Repeat the data as given. Images do not go in the copy.

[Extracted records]
=== Section Start ===

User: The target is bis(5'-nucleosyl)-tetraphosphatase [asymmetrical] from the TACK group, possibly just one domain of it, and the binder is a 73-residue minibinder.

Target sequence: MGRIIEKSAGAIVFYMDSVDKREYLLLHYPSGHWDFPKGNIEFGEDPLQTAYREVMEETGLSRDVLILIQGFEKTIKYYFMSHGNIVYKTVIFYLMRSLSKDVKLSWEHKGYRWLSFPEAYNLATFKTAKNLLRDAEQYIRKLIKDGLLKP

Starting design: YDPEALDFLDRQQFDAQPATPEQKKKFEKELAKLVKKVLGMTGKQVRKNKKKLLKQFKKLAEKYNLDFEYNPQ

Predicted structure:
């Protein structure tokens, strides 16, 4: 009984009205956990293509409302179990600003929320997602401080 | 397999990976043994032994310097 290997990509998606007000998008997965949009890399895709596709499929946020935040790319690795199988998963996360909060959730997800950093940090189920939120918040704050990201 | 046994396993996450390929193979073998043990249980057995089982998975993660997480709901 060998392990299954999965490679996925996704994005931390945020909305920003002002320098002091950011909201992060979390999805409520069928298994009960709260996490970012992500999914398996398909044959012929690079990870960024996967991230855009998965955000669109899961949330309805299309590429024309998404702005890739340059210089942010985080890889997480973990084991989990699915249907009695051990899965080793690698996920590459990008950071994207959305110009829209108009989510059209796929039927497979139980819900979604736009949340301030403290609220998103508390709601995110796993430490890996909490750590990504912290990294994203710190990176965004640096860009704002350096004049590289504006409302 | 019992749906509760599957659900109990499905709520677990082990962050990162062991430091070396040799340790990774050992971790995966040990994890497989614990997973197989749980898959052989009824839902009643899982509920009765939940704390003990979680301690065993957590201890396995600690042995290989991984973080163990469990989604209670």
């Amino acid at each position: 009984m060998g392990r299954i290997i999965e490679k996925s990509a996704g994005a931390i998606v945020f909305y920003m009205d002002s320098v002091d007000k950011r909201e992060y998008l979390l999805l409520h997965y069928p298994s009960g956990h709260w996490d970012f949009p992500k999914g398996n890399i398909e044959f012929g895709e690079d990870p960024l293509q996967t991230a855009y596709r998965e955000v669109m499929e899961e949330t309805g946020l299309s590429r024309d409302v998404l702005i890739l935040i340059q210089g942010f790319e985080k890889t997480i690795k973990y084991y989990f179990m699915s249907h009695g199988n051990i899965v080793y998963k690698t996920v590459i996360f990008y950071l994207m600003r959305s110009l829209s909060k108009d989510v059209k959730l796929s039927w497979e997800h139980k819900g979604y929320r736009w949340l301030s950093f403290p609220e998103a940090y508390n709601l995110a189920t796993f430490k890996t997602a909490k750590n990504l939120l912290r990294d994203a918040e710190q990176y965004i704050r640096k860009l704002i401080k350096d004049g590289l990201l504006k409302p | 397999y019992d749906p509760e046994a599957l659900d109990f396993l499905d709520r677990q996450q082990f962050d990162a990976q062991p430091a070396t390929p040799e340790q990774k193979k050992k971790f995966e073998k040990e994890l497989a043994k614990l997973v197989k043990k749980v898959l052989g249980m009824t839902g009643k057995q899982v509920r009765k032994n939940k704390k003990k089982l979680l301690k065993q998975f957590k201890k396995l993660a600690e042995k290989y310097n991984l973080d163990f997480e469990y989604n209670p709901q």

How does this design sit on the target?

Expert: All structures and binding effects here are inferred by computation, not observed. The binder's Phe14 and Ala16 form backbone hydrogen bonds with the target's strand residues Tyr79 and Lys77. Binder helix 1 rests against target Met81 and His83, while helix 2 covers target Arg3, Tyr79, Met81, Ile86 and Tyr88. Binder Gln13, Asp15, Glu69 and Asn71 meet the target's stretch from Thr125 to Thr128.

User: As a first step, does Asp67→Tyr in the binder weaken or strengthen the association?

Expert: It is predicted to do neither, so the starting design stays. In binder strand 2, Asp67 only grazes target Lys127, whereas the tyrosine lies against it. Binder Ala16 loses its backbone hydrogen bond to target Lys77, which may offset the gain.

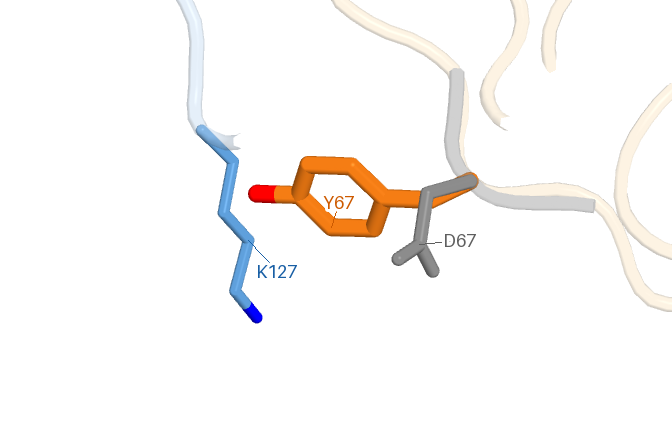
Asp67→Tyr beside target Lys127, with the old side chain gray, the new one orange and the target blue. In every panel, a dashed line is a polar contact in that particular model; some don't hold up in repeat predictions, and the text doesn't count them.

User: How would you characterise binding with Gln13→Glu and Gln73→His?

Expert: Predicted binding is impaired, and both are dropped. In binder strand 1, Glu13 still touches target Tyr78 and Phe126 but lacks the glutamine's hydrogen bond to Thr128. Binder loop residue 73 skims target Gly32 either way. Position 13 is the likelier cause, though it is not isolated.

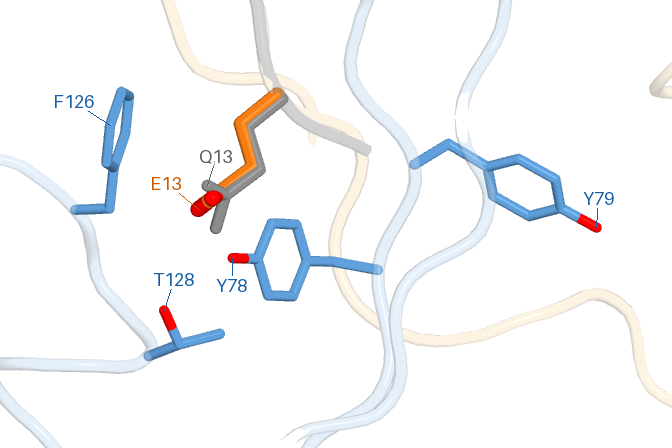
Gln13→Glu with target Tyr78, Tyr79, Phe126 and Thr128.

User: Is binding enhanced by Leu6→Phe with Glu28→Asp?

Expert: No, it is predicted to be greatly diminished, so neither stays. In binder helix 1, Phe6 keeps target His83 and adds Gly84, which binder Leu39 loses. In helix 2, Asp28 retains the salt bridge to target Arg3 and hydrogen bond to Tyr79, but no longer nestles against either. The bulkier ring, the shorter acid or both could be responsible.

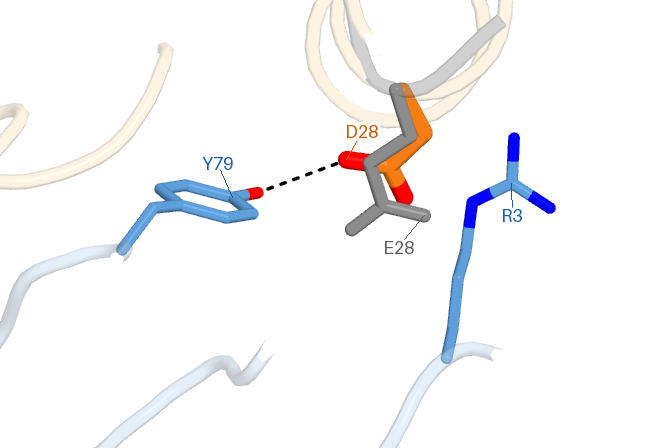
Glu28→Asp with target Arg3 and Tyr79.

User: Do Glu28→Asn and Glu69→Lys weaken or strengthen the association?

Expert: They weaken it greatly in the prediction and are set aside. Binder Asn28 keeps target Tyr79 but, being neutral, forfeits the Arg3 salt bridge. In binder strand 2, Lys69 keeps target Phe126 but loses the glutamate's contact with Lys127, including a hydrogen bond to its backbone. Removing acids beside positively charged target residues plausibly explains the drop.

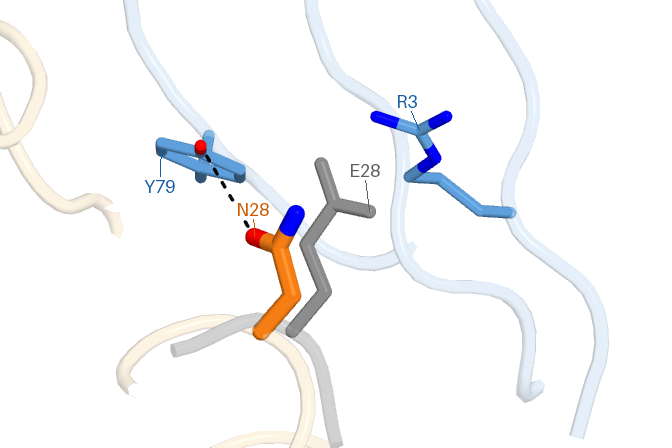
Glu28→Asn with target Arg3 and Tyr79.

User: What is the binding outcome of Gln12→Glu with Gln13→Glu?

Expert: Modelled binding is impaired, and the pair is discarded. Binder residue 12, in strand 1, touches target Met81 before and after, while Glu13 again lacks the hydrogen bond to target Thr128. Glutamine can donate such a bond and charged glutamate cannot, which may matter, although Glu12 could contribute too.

=== Section End ===

→ EXERCISE RESULT:
User: The target is bis(5'-nucleosyl)-tetraphosphatase [asymmetrical] from the TACK group, possibly just one domain of it, and the binder is a 73-residue minibinder.

Target sequence: MGRIIEKSAGAIVFYMDSVDKREYLLLHYPSGHWDFPKGNIEFGEDPLQTAYREVMEETGLSRDVLILIQGFEKTIKYYFMSHGNIVYKTVIFYLMRSLSKDVKLSWEHKGYRWLSFPEAYNLATFKTAKNLLRDAEQYIRKLIKDGLLKP

Starting design: YDPEALDFLDRQQFDAQPATPEQKKKFEKELAKLVKKVLGMTGKQVRKNKKKLLKQFKKLAEKYNLDFEYNPQ

Predicted structure:
């Protein structure tokens, strides 16, 4: 009984009205956990293509409302179990600003929320997602401080 | 397999990976043994032994310097 290997990509998606007000998008997965949009890399895709596709499929946020935040790319690795199988998963996360909060959730997800950093940090189920939120918040704050990201 | 046994396993996450390929193979073998043990249980057995089982998975993660997480709901 060998392990299954999965490679996925996704994005931390945020909305920003002002320098002091950011909201992060979390999805409520069928298994009960709260996490970012992500999914398996398909044959012929690079990870960024996967991230855009998965955000669109899961949330309805299309590429024309998404702005890739340059210089942010985080890889997480973990084991989990699915249907009695051990899965080793690698996920590459990008950071994207959305110009829209108009989510059209796929039927497979139980819900979604736009949340301030403290609220998103508390709601995110796993430490890996909490750590990504912290990294994203710190990176965004640096860009704002350096004049590289504006409302 | 019992749906509760599957659900109990499905709520677990082990962050990162062991430091070396040799340790990774050992971790995966040990994890497989614990997973197989749980898959052989009824839902009643899982509920009765939940704390003990979680301690065993957590201890396995600690042995290989991984973080163990469990989604209670």
């Amino acid at each position: 009984m060998g392990r299954i290997i999965e490679k996925s990509a996704g994005a931390i998606v945020f909305y920003m009205d002002s320098v002091d007000k950011r909201e992060y998008l979390l999805l409520h997965y069928p298994s009960g956990h709260w996490d970012f949009p992500k999914g398996n890399i398909e044959f012929g895709e690079d990870p960024l293509q996967t991230a855009y596709r998965e955000v669109m499929e899961e949330t309805g946020l299309s590429r024309d409302v998404l702005i890739l935040i340059q210089g942010f790319e985080k890889t997480i690795k973990y084991y989990f179990m699915s249907h009695g199988n051990i899965v080793y998963k690698t996920v590459i996360f990008y950071l994207m600003r959305s110009l829209s909060k108009d989510v059209k959730l796929s039927w497979e997800h139980k819900g979604y929320r736009w949340l301030s950093f403290p609220e998103a940090y508390n709601l995110a189920t796993f430490k890996t997602a909490k750590n990504l939120l912290r990294d994203a918040e710190q990176y965004i704050r640096k860009l704002i401080k350096d004049g590289l990201l504006k409302p | 397999y019992d749906p509760e046994a599957l659900d109990f396993l499905d709520r677990q996450q082990f962050d990162a990976q062991p430091a070396t390929p040799e340790q990774k193979k050992k971790f995966e073998k040990e994890l497989a043994k614990l997973v197989k043990k749980v898959l052989g249980m009824t839902g009643k057995q899982v509920r009765k032994n939940k704390k003990k089982l979680l301690k065993q998975f957590k201890k396995l993660a600690e042995k290989y310097n991984l973080d163990f997480e469990y989604n209670p709901q």

How does this design sit on the target?

Expert: All structures and binding effects here are inferred by computation, not observed. The binder's Phe14 and Ala16 form backbone hydrogen bonds with the target's strand residues Tyr79 and Lys77. Binder helix 1 rests against target Met81 and His83, while helix 2 covers target Arg3, Tyr79, Met81, Ile86 and Tyr88. Binder Gln13, Asp15, Glu69 and Asn71 meet the target's stretch from Thr125 to Thr128.

User: As a first step, does Asp67→Tyr in the binder weaken or strengthen the association?

Expert: It is predicted to do neither, so the starting design stays. In binder strand 2, Asp67 only grazes target Lys127, whereas the tyrosine lies against it. Binder Ala16 loses its backbone hydrogen bond to target Lys77, which may offset the gain.

Asp67→Tyr beside target Lys127, with the old side chain gray, the new one orange and the target blue. In every panel, a dashed line is a polar contact in that particular model; some don't hold up in repeat predictions, and the text doesn't count them.

User: How would you characterise binding with Gln13→Glu and Gln73→His?

Expert: Predicted binding is impaired, and both are dropped. In binder strand 1, Glu13 still touches target Tyr78 and Phe126 but lacks the glutamine's hydrogen bond to Thr128. Binder loop residue 73 skims target Gly32 either way. Position 13 is the likelier cause, though it is not isolated.

Gln13→Glu with target Tyr78, Tyr79, Phe126 and Thr128.

User: Is binding enhanced by Leu6→Phe with Glu28→Asp?

Expert: No, it is predicted to be greatly diminished, so neither stays. In binder helix 1, Phe6 keeps target His83 and adds Gly84, which binder Leu39 loses. In helix 2, Asp28 retains the salt bridge to target Arg3 and hydrogen bond to Tyr79, but no longer nestles against either. The bulkier ring, the shorter acid or both could be responsible.

Glu28→Asp with target Arg3 and Tyr79.

User: Do Glu28→Asn and Glu69→Lys weaken or strengthen the association?

Expert: They weaken it greatly in the prediction and are set aside. Binder Asn28 keeps target Tyr79 but, being neutral, forfeits the Arg3 salt bridge. In binder strand 2, Lys69 keeps target Phe126 but loses the glutamate's contact with Lys127, including a hydrogen bond to its backbone. Removing acids beside positively charged target residues plausibly explains the drop.

Glu28→Asn with target Arg3 and Tyr79.

User: What is the binding outcome of Gln12→Glu with Gln13→Glu?

Expert: Modelled binding is impaired, and the pair is discarded. Binder residue 12, in strand 1, touches target Met81 before and after, while Glu13 again lacks the hydrogen bond to target Thr128. Glutamine can donate such a bond and charged glutamate cannot, which may matter, although Glu12 could contribute too.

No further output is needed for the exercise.